Несмотря на дождливую погоду, не было грязи, женщины шли с красивыми зонтиками, одетые в разноцветные полупрозрачные плащи с капюшоном. Особенно поразили городские женщины, носившие черные или серые брюки, хорошо выглаженные, со стрелочкой. Людей, одетых, как у нас, в фуфайки, и особенно в грязные или рваные, я не увидел.

К рассвету 13 октября эшелон сделал последнюю кратковременную остановку и миновал очень красивый город (наверное, Дрезден). На левом берегу Эльбы виднелся промышленный город Риза.

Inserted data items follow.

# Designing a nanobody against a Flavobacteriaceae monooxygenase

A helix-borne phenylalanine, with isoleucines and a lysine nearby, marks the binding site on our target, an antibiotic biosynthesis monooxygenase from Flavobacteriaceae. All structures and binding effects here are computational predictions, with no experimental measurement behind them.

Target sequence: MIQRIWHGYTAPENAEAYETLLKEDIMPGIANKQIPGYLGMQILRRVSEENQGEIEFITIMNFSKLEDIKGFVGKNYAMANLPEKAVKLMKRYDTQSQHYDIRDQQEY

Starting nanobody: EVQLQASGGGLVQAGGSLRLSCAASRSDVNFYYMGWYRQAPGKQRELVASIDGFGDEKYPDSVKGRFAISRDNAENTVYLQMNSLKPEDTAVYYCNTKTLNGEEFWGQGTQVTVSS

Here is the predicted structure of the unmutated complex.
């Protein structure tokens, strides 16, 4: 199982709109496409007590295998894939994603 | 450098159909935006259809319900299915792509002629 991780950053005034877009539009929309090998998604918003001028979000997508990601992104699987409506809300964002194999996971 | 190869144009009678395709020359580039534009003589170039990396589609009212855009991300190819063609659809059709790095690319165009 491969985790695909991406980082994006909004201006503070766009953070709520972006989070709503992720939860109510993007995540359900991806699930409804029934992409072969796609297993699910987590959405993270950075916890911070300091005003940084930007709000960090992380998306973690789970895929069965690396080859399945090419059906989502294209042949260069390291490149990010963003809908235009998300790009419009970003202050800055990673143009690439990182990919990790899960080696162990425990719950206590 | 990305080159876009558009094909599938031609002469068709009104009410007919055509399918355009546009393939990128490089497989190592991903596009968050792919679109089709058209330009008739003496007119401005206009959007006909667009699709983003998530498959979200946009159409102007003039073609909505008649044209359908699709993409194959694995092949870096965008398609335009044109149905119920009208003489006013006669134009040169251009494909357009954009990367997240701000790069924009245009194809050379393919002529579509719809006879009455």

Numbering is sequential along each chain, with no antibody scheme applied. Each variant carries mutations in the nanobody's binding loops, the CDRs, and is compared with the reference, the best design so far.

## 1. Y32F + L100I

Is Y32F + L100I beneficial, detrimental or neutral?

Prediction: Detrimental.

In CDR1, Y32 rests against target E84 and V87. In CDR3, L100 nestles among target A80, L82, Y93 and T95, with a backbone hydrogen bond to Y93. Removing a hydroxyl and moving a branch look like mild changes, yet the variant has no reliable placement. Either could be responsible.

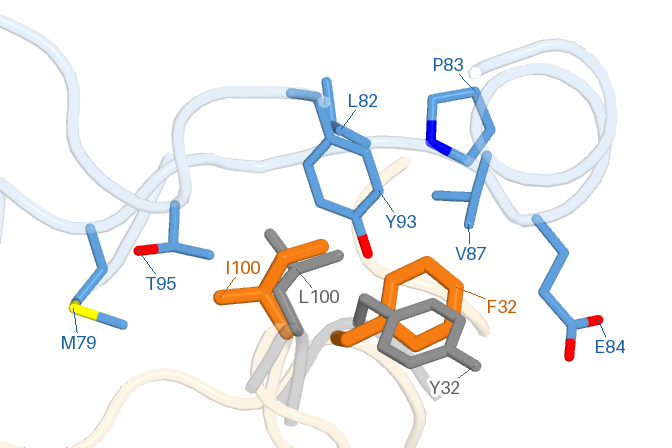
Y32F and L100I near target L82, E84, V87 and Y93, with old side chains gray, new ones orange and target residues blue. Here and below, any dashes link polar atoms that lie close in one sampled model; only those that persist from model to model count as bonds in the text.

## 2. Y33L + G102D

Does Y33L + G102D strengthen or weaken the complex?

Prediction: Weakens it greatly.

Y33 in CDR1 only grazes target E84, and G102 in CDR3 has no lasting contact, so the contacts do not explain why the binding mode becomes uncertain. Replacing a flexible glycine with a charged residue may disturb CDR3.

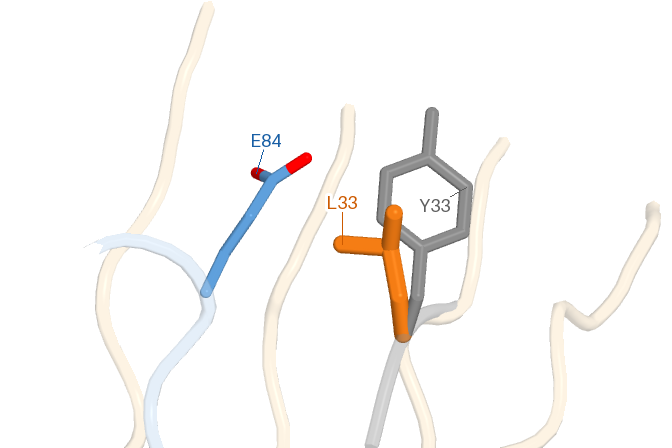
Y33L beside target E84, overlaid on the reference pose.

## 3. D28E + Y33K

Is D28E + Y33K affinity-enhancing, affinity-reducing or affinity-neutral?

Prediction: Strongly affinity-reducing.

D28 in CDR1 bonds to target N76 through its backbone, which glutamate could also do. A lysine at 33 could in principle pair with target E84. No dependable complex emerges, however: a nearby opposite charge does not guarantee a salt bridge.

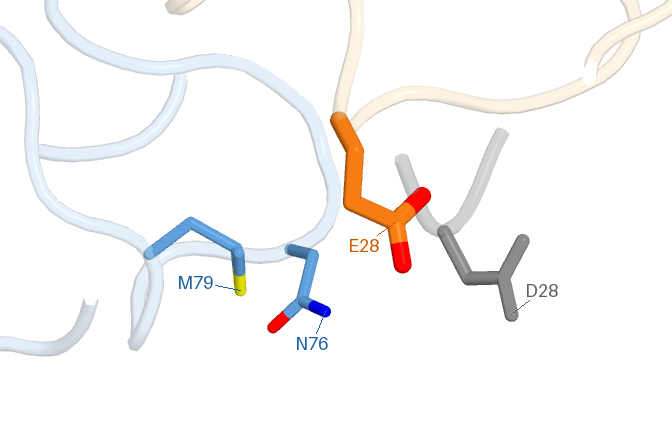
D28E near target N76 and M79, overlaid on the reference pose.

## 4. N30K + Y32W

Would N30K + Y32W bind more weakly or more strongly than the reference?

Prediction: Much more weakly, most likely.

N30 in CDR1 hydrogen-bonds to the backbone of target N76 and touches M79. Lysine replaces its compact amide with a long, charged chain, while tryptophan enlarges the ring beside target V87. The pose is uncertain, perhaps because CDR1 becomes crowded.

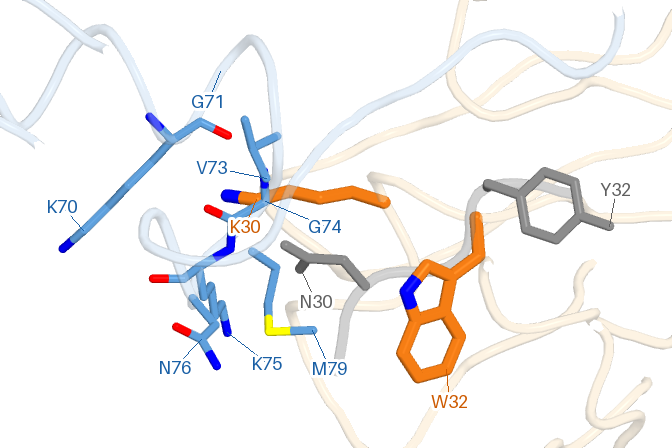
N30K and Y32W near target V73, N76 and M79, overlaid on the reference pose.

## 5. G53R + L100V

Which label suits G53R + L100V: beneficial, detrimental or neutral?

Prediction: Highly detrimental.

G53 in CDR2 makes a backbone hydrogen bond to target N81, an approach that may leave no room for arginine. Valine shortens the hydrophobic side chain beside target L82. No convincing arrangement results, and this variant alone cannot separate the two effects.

Нас высадили в поле, где в это время трудилось множество женщин самого разного возраста. Они выдергивали из земли огромные кусты кольраби, обрывали листья и складывали плоды в большие кучи, которые затем на специальных телегах-фурах, запряженных сытыми лошадьми, увозили мужчины в сапогах и синих спецовках.

Оставив вагоны поезда и рядом с ним на земле тела умерших товарищей, колонна двинулась по проселочной дороге. Впереди колонны ехали на открытой легковой автомашине начальник эшелона и переводчик, а по бокам шли конвоиры с винтовками. Замыкали колонну двое немецких солдат с автоматами.

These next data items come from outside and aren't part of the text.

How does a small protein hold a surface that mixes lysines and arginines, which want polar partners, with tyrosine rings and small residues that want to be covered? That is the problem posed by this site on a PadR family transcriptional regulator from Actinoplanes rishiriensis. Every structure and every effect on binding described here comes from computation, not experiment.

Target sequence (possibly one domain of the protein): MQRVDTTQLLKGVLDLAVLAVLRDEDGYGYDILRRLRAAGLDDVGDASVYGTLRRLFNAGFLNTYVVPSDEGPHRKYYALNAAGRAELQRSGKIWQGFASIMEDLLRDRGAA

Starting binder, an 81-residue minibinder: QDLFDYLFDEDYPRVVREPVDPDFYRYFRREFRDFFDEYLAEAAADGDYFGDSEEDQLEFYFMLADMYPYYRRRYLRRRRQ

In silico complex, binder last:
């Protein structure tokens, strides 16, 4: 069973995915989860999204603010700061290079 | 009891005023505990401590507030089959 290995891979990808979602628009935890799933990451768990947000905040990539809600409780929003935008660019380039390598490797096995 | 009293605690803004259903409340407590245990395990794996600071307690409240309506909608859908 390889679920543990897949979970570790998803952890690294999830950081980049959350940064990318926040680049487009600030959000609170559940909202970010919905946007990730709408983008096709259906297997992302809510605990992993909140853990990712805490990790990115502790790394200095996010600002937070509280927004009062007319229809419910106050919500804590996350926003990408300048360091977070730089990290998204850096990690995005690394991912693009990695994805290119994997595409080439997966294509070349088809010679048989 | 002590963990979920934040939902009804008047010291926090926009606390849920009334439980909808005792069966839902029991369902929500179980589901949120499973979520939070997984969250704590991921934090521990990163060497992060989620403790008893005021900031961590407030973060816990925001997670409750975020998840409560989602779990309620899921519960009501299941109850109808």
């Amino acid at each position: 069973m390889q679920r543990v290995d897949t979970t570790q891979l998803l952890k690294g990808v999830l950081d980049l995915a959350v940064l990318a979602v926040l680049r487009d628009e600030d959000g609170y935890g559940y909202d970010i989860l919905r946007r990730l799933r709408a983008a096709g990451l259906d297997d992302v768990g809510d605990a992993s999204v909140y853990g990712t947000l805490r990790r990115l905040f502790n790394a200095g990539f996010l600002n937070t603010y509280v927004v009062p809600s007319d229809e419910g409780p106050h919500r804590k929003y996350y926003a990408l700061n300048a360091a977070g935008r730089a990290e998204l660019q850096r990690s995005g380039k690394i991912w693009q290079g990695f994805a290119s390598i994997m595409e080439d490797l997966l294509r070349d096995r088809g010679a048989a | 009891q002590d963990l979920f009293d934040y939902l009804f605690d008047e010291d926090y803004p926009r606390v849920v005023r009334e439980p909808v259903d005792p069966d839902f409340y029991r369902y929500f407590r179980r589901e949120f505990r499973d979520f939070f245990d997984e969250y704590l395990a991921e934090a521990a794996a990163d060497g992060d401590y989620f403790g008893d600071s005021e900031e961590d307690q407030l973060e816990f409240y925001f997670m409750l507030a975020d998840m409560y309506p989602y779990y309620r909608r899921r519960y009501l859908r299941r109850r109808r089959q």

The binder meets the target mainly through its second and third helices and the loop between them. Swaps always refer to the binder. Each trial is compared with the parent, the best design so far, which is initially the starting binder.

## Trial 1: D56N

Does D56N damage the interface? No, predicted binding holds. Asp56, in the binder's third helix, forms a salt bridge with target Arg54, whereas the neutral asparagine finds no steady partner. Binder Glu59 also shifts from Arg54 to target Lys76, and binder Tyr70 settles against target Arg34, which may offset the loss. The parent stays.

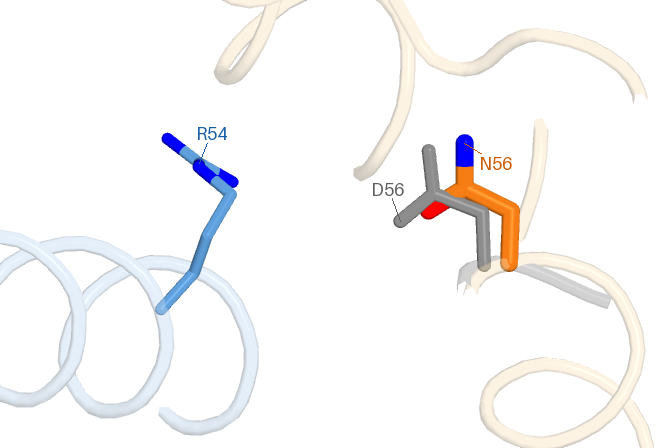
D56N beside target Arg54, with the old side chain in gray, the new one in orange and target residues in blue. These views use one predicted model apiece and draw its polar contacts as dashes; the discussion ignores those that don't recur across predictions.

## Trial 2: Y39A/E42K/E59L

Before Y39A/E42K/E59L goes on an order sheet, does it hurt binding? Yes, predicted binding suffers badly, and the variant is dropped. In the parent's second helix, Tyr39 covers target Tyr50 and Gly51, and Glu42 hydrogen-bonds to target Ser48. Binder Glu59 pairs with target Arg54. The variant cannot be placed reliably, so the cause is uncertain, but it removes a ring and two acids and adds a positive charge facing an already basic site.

Когда колонна стала проходить мимо женщин, работавших в поле, они вдруг заговорили с нами по-русски. Они оказались советскими и предложили взять у них хотя бы по одной штуке кольраби, но немецкие солдаты начали стрелять из автоматов в воздух, а несколько русских охранников, стараясь выслужиться перед немецкими хозяевами, стреляли прицельно. В результате они застрелили забежавшего дальше всех старшего по вагону, убили и ранили еще пятерых пленных. Естественно, после этого всем стало не до кольраби.

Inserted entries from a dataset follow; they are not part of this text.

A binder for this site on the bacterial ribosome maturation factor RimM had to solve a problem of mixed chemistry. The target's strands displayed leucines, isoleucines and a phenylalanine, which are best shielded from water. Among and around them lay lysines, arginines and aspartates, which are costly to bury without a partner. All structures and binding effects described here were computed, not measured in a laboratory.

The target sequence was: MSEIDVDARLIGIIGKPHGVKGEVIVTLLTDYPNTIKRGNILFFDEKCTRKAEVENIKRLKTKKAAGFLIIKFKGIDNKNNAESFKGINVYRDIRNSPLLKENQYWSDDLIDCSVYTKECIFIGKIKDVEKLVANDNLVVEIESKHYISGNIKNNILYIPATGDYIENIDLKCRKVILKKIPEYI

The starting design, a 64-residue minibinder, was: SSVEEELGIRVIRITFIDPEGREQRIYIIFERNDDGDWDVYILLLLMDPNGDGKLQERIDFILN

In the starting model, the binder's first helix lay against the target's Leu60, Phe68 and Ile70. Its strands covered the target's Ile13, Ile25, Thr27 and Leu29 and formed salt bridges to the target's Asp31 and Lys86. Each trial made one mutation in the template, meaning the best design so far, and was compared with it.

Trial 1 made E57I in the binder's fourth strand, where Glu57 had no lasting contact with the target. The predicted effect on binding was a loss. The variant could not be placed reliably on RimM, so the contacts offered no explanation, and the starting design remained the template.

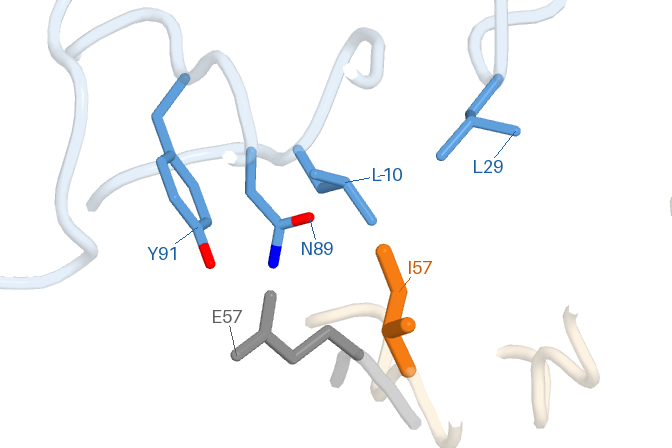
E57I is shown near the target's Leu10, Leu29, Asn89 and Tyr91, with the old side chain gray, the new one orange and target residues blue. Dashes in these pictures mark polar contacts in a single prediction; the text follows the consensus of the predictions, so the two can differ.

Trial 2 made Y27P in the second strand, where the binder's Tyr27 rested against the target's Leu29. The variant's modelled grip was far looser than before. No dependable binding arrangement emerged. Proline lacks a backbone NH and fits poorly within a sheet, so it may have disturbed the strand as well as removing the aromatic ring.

Под громкий плач и проклятия женщин в адрес конвоиров, взяв с собой на шинелях раненых, мы зашагали дальше.

Вскоре показался в поле лагерь военнопленных, который по сравнению с предыдущими украинскими лагерями, в которых я побывал, был невелик. Он был огражден снаружи со всех сторон двумя рядами колючей проволоки, заканчивавшимися по углам и посредине сторожевыми вышками, на которых сидели с автоматами часовые, и имел внутри множество длинных деревянных бараков, размещенных в отдельных секциях – блоках, также огороженных колючей проволокой, но только в один ряд.

Лагерь имел несколько входов и выходов. У всех ворот висела надпись «Achtung! Kriegsgefangenenlager. Unbefugten das Betreten ist streng verboten!» («Внимание! Лагерь военнопленных. Посторонним вход строго воспрещен!»). А позже у главных ворот я увидел еще дополнительную вывеску: «Stalag IVB Mühlberg». Подробно она значила: Stammlager (точнее, Mannschaftsstammlager) IVB, коренной (стационарный, базовый или, вернее, регистрационный) лагерь для рядовых военнопленных (включая ефрейторов, сержантов и старшин), находящийся в Мюльберге. Этот небольшой город находится на земле, называющейся Бранденбург, на границе с Саксонией-Анхальт, на правом берегу Эльбы и в 30 километрах южнее города Торгау, где впервые встретились 25 апреля 1945 года части войск Советского Союза и Соединенных Штатов Америки. (Наш лагерь для военнопленных, сокращенно называвшийся Stalag IVB – Шталаг IV, после войны советские оккупационные власти превратили в лагерь для немецких военных преступников и бывшего командного состава немецкой армии.)